Jodi Eichler-Levine, a Jewish studies professor at Lehigh University, argued the tale’s success lies in being a “story of Jewish immigration that appeals to non-Jews as well” and called the movie a “fairytale about America.” It premiered 100 years after the Statue of Liberty’s dedication in 1886, amid centennial celebrations of the country’s immigration history. In the film, the statue comes alive, winking at Fievel and his sister once they find each other and look west at the vast expanse of the United States.
Whether viewers still buy into the optimistic crescendo of “An American Tail” remains to be seen. Do Americans still believe, as Moses hopes, that immigrants and oppressed peoples can unite to overthrow the tyrants of unfettered capitalism? A Gallup poll from February showed that Americans’ satisfaction with the country’s level of immigration has dropped to 28%, the lowest point in a decade.
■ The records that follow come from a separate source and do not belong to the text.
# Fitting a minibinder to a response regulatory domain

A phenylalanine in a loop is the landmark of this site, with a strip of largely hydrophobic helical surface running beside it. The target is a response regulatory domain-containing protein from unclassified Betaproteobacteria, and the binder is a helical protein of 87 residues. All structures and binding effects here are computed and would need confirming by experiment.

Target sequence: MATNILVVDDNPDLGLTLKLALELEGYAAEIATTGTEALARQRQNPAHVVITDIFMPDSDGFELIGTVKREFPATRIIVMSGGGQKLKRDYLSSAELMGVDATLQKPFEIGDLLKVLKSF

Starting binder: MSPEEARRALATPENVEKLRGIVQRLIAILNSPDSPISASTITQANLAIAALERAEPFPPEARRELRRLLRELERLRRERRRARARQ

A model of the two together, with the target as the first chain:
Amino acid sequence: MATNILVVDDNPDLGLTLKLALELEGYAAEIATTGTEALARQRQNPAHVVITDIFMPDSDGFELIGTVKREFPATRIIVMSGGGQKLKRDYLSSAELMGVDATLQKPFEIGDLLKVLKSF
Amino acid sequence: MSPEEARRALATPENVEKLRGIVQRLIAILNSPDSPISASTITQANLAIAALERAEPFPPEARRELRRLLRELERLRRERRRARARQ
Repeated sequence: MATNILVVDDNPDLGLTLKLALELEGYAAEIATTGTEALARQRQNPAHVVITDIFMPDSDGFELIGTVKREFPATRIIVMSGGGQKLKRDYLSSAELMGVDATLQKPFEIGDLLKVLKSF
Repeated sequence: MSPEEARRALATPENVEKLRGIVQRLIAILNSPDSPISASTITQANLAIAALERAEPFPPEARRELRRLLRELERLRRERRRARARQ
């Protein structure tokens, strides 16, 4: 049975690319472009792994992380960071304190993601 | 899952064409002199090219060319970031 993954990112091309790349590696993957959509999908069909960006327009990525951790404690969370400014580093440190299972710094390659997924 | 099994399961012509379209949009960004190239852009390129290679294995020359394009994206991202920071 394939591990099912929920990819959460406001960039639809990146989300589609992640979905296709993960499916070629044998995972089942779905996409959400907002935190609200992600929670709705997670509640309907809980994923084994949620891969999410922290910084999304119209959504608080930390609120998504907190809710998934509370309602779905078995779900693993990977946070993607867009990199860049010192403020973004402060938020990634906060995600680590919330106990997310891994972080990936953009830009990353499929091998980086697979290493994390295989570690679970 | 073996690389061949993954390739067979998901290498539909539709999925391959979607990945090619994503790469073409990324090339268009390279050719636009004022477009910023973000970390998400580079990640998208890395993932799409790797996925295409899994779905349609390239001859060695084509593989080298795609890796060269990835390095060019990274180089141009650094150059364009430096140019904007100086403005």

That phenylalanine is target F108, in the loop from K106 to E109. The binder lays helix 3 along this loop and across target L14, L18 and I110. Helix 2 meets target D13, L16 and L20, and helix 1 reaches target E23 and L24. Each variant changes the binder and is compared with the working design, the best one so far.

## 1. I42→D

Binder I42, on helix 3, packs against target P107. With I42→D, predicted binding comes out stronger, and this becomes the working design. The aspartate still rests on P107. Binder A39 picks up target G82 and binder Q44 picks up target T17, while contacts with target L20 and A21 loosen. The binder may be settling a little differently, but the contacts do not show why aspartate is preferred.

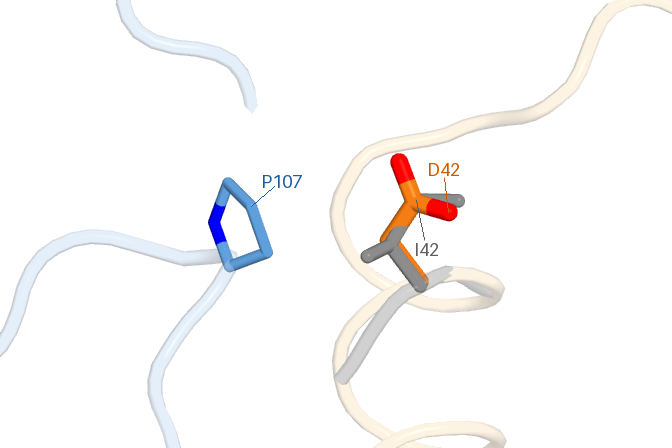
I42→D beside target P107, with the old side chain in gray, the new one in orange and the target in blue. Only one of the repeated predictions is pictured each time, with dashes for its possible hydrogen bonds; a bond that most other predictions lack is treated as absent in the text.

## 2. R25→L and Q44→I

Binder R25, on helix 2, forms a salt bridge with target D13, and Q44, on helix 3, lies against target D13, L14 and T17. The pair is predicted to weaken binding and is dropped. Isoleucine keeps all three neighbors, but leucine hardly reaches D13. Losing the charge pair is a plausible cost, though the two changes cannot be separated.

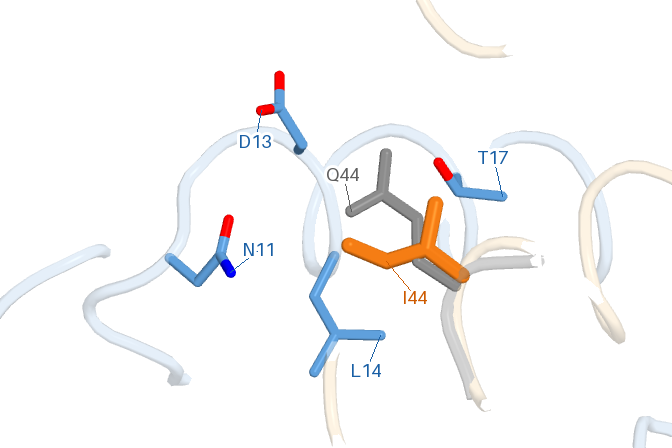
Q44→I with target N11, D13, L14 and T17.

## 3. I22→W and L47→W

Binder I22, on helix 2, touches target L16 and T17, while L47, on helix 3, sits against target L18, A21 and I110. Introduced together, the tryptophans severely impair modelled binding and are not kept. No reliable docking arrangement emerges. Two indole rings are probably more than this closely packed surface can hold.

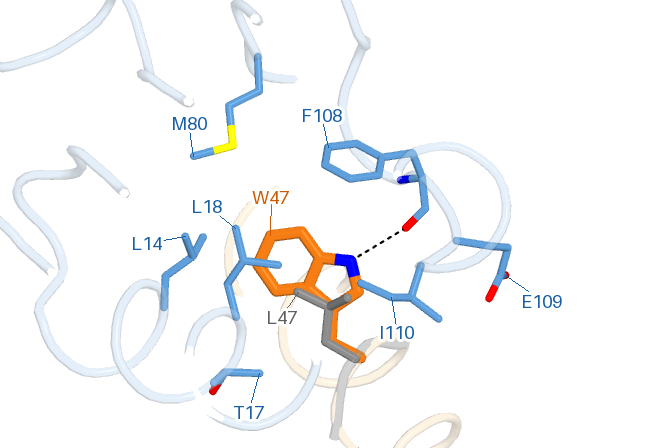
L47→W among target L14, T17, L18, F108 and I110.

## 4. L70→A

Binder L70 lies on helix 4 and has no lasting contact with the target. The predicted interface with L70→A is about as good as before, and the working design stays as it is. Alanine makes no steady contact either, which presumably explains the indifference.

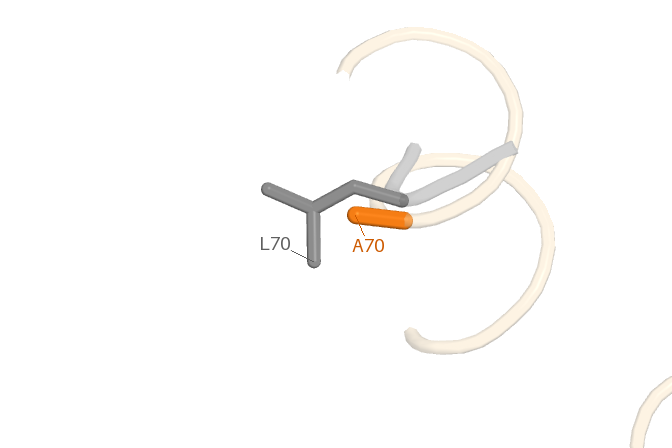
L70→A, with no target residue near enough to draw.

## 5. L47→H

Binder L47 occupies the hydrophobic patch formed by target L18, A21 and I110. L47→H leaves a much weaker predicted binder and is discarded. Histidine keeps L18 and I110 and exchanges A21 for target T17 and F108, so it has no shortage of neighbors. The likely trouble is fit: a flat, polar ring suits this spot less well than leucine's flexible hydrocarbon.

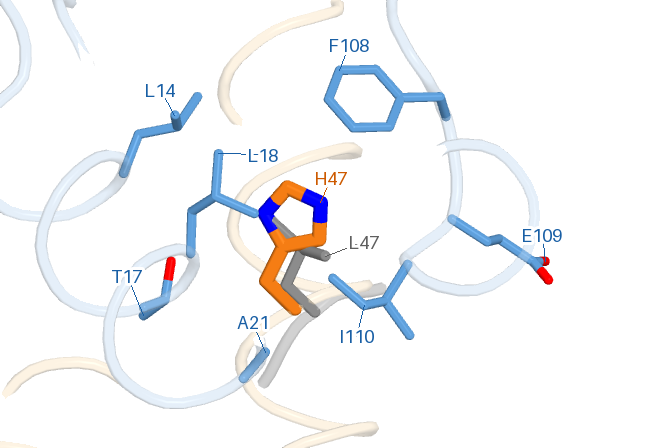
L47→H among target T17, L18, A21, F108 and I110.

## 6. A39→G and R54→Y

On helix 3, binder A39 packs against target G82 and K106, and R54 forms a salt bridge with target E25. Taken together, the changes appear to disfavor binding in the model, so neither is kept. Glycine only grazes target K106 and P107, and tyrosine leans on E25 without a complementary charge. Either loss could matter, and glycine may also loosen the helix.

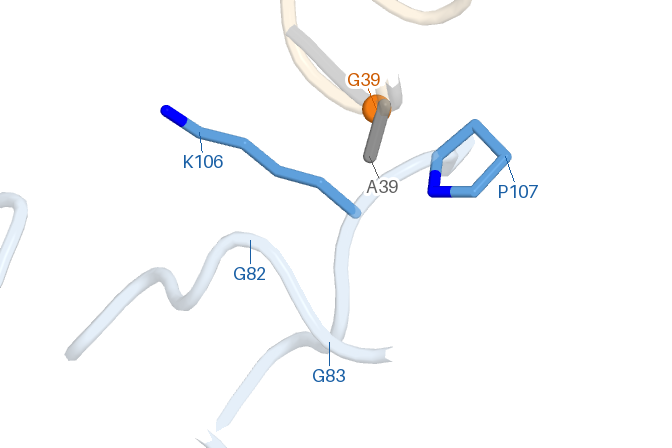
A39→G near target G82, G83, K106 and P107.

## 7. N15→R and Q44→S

Moses is betting that children’s theater has a way of refreshing themes adults have exhausted with political discourse. Children want to grapple with the ideas at the core of the show, he said, such as “the needs of the individual and the needs of the collective, the need to go out on your own but still remain connected to your family and your background.”
“The most successful material for kids tends to engage with real things that they’re thinking about and worrying about,” he said.
Today, another wave of families has fled Fievel’s hometown: though Shostka was part of the Russian Empire in the 19th century, it is now in the Sumy region of northeastern Ukraine. The Sumy Oblast was among the first regions stormed by Russian forces in February 2022 and continues to suffer daily shelling. Eichler-Levine expects that global refugee crises will only continue to broaden the appeal of a migration story.
“The ideas [in An American Tail] are sadly relevant for most of the planet right now, given that climate change and devastation from war are leading to another tremendous wave of global migration,” said Eichler-Levine.
Shira Li Bartov is a contributing writer to JTA and Jlife magazine.